Pour les Alliés, Cherbourg représente un objectif stratégique majeur dans le cadre du plan Overlord. Grâce à son port en eaux profondes, capable d’accueillir des navires de gros tonnage, la ville doit devenir la tête de ligne logistique de la reconquête de l’Europe. L’objectif est clair : permettre, dès que possible, le débarquement direct depuis les États-Unis de troupes, de matériel et de munitions indispensables à l’avancée alliée.

La première offensive américaine lancée depuis Utah Beach vise précisément à s’emparer de Cherbourg. Mais les troupes se heurtent à une résistance allemande farouche, ralentissant leur progression. Encerclé et sommé de se rendre, le général Karl-Wilhelm von Schlieben, commandant de la garnison allemande, refuse de capituler et ordonne la destruction systématique des installations portuaires.

Lorsque la ville est libérée le 27 juin 1944, le port est en grande partie inutilisable : les bassins sont minés et encombrés d’épaves sabordées, la gare maritime est réduite à l’état de ruines, les rails arrachés, les grues renversées, les quais piégés et le pont tournant saboté.

Face à l’ampleur des dégâts, des équipes de spécialistes alliés se mobilisent immédiatement. Grâce à leurs efforts acharnés, dès la fin juillet, le port de Cherbourg est de nouveau opérationnel et peut accueillir les premiers Liberty Ships en provenance directe des États-Unis.

La sortie de gare de Cherbourg en direction de Caen. Fonds SARDO - La Vie du Rail.

Vue d’ensemble de la gare maritime de Cherbourg. Fonds SARDO - La Vie du Rail.

Le bâtiment principal de la gare maritime de Cherbourg en juin 1944. Un bateau retourné et coulé est visible sur la droite

L’entrée du dépôt de Cherbourg en juin 1944

Le dépôt de Cherbourg après le bombardement

Le bâtiment principal de la gare maritime de Cherbourg en juin 1944

Le quai de chargement et de déchargement de la gare maritime de Cherbourg en juin 1944

Destruction et sacrifice : le prix de la Libération

La destruction du Havre, anéantie sous 12 000 tonnes de bombes, marque la fin des grandes opérations militaires en Normandie. À elle seule, cette ville symbolise l’ampleur des dégâts subis par la région.
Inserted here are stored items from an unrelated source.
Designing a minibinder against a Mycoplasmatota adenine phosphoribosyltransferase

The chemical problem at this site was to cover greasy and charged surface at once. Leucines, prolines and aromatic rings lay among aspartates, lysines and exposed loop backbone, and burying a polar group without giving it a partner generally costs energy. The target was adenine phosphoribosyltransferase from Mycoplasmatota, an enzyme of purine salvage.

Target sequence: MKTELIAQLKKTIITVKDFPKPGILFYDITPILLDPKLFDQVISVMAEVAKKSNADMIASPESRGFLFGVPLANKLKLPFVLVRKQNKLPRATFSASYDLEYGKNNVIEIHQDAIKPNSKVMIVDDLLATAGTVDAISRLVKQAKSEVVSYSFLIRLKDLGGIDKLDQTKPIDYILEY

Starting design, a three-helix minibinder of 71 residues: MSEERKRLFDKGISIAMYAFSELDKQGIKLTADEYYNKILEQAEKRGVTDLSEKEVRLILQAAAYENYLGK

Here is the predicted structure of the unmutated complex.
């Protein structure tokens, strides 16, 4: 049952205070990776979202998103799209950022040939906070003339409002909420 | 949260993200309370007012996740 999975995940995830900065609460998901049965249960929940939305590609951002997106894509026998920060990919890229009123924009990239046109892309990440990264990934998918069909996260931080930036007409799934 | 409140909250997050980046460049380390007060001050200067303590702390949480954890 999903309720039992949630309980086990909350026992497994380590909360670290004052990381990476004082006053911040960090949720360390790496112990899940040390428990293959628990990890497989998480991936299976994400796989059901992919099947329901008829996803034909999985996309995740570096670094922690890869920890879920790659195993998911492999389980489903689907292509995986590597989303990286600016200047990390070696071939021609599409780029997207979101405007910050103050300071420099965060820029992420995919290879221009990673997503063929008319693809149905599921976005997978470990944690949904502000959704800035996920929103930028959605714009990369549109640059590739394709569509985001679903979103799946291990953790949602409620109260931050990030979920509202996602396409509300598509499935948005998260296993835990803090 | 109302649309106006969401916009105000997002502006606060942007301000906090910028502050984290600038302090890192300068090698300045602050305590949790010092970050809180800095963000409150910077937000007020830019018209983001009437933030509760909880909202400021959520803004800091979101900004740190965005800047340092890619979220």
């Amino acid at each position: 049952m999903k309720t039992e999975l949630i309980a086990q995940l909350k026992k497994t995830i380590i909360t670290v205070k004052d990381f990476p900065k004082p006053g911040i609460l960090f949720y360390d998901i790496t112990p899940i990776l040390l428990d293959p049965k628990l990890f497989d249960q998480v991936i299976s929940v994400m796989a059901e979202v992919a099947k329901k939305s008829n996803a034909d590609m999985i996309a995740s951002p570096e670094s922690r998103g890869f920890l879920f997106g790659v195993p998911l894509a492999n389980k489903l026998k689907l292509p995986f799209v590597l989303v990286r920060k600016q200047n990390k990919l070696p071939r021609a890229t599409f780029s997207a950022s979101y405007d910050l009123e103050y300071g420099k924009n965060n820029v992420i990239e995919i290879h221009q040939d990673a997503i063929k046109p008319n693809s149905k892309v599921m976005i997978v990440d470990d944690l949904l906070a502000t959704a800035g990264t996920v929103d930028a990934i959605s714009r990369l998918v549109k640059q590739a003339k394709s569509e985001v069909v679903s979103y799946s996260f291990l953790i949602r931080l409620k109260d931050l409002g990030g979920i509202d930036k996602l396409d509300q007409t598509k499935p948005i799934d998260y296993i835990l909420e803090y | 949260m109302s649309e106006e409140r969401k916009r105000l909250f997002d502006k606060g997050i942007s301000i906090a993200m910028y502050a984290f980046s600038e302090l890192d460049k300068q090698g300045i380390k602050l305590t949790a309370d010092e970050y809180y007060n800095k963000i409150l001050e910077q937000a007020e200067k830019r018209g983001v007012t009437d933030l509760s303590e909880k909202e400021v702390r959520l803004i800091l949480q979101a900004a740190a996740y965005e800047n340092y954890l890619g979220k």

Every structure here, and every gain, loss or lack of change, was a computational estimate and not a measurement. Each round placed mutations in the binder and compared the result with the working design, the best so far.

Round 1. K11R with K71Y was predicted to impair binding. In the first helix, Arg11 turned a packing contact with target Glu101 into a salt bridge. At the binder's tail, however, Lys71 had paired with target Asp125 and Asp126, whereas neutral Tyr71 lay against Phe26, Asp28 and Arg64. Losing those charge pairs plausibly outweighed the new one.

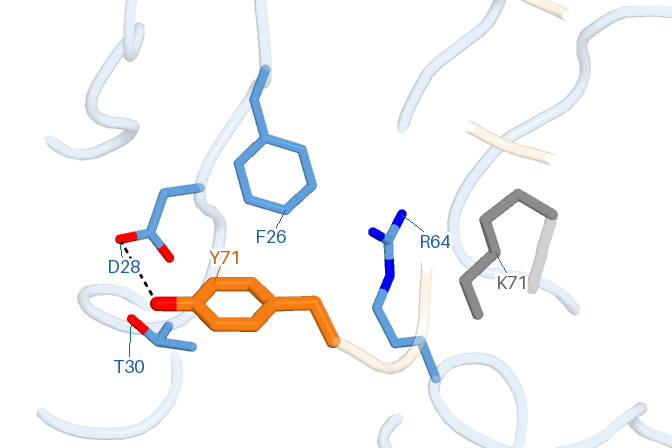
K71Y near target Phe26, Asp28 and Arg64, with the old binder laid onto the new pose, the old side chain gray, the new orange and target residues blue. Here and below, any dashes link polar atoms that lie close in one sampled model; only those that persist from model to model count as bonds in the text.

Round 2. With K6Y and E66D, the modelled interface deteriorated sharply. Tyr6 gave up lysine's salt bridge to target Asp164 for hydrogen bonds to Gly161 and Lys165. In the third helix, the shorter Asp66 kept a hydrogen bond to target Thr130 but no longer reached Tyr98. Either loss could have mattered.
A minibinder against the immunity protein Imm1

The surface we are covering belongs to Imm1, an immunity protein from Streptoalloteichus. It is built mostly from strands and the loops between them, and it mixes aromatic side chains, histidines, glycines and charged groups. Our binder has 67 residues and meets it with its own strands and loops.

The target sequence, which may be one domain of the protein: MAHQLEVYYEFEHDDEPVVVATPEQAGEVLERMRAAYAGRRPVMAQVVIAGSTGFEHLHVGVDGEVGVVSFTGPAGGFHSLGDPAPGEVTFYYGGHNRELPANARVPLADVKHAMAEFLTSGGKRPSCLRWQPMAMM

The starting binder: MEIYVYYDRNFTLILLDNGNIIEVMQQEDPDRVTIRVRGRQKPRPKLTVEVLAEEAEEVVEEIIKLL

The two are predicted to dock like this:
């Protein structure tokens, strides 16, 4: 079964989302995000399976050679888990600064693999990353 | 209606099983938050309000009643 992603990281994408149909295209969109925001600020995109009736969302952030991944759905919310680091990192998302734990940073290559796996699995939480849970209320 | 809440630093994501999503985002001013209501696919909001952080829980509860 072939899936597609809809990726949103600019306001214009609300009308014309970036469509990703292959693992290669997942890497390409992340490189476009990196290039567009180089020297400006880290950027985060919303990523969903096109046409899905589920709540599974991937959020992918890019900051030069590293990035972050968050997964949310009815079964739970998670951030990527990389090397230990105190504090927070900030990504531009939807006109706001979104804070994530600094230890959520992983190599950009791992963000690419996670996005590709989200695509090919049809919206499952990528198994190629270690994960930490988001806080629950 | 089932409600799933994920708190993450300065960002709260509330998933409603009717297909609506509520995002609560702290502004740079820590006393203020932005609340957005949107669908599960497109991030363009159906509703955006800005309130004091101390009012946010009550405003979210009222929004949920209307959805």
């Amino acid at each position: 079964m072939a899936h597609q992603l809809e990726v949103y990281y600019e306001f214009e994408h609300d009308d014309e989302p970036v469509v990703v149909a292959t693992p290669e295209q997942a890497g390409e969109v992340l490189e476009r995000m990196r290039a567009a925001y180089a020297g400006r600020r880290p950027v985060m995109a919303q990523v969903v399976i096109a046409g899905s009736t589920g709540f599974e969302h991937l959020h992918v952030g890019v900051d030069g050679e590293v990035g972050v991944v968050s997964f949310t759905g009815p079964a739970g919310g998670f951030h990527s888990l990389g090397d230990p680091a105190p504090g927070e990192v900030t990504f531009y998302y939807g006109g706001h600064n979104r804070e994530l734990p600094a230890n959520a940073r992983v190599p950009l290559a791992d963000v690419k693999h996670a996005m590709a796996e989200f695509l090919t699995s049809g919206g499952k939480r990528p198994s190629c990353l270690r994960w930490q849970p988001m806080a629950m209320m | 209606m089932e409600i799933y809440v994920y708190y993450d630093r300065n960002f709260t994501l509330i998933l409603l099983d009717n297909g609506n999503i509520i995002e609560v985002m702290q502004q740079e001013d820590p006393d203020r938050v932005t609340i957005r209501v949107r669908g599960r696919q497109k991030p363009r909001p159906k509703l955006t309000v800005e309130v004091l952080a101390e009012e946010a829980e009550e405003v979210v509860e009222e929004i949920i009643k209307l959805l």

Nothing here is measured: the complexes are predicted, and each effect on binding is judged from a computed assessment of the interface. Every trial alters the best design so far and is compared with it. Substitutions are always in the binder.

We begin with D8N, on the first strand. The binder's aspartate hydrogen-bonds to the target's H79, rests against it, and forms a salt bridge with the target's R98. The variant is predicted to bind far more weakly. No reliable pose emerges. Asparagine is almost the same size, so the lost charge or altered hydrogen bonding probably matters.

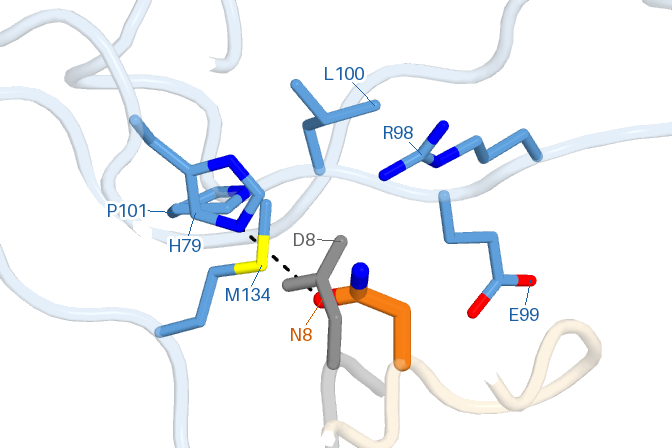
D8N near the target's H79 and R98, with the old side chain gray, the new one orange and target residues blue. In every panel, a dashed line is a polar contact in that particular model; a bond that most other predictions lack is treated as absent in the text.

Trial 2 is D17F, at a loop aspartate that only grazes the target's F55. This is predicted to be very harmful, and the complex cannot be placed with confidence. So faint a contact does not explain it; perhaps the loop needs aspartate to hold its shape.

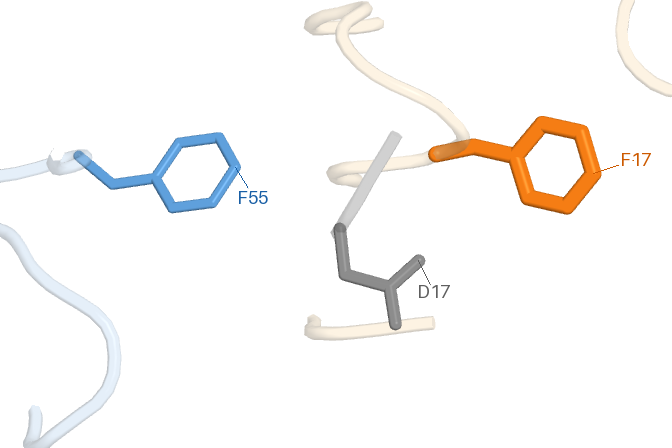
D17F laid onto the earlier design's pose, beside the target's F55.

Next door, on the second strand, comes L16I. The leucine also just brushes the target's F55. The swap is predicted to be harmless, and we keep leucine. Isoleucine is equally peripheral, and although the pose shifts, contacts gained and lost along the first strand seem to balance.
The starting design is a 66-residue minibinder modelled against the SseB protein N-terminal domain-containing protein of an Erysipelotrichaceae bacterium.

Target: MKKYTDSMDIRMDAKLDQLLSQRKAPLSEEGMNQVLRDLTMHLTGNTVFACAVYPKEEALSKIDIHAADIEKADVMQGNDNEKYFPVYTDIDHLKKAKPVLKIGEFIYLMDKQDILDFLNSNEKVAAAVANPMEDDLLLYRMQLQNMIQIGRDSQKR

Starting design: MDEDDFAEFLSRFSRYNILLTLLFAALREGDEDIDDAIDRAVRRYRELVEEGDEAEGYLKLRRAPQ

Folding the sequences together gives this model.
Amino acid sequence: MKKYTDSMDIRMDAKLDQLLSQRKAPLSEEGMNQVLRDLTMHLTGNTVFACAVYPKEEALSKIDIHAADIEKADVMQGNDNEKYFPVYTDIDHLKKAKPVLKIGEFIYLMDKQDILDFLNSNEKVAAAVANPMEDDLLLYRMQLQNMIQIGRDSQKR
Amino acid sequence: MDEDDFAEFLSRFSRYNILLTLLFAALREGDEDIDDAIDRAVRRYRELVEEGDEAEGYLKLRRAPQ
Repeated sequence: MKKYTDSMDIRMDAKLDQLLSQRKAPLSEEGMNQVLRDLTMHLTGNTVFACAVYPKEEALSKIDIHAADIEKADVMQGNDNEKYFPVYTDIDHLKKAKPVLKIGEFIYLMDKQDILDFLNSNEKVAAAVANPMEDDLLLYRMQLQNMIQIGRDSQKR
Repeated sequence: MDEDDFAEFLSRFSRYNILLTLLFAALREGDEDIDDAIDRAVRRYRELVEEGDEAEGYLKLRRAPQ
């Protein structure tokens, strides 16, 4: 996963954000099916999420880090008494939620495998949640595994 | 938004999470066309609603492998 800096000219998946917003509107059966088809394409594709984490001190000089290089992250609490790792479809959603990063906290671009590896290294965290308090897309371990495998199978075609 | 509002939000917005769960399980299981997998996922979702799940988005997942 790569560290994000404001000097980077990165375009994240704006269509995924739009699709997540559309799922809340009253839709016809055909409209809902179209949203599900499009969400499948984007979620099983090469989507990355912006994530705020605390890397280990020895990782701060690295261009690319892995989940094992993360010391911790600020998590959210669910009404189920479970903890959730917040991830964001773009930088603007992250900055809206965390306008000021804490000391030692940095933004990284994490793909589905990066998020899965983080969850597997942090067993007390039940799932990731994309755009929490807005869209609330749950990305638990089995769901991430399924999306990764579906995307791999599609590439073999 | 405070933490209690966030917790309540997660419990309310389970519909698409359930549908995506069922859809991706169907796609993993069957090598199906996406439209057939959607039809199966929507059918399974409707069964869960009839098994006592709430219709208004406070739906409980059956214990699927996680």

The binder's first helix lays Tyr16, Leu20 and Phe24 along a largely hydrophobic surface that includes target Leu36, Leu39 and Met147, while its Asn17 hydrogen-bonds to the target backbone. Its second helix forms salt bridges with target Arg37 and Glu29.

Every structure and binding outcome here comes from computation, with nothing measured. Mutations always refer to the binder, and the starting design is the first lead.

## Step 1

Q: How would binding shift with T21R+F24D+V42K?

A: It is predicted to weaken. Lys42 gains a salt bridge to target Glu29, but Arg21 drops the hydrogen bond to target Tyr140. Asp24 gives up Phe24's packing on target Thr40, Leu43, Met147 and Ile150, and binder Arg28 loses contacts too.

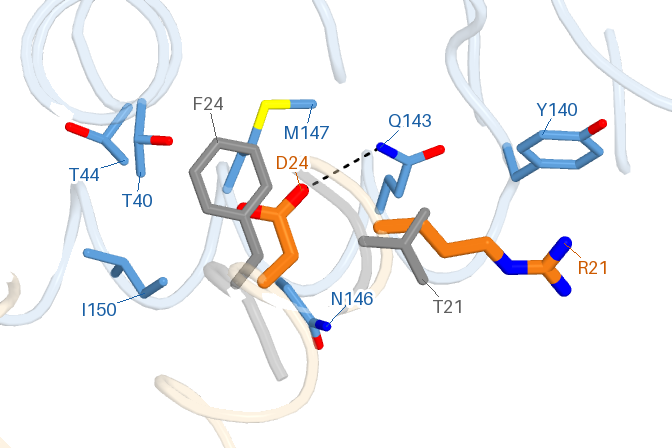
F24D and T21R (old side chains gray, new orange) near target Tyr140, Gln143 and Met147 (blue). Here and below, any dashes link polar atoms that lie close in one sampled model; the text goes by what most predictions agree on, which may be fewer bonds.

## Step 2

Au total, près de 20 000 civils normands perdent la vie, principalement lors des bombardements alliés, et plus de 300 000 personnes se retrouvent sinistrées. Mais ces pertes humaines et matérielles ne se limitent pas à la Normandie. Elles frappent également d’autres régions françaises, touchées par les combats et les offensives stratégiques :

  • Les Pays de la Loire (Nantes, Tours),

  • La côte bretonne (Brest, Lorient, Saint-Nazaire),

  • Le littoral atlantique (notamment Royan),

  • Le nord de la France (Lille, Douai, Amiens, Dunkerque),

  • Les régions de l’Est, également visées par les bombardements.

Ces sacrifices immenses, subis par les populations civiles, aboutiront à la libération totale de la France après cinq années de terreur, de souffrances et de privations. Ils ouvriront aussi la voie à une nouvelle ère : celle des grands chantiers de la reconstruction nationale.

Entre mars et août 1944, on estime que 30 à 40 % des bombardements alliés avaient pour objectif de désorganiser l’outil ferroviaire français, pilier logistique de l’armée allemande. Dans cette guerre de mouvement, le chemin de fer fut à la fois victime et acteur, mais il a rempli pleinement le rôle stratégique que les Alliés lui avaient assigné.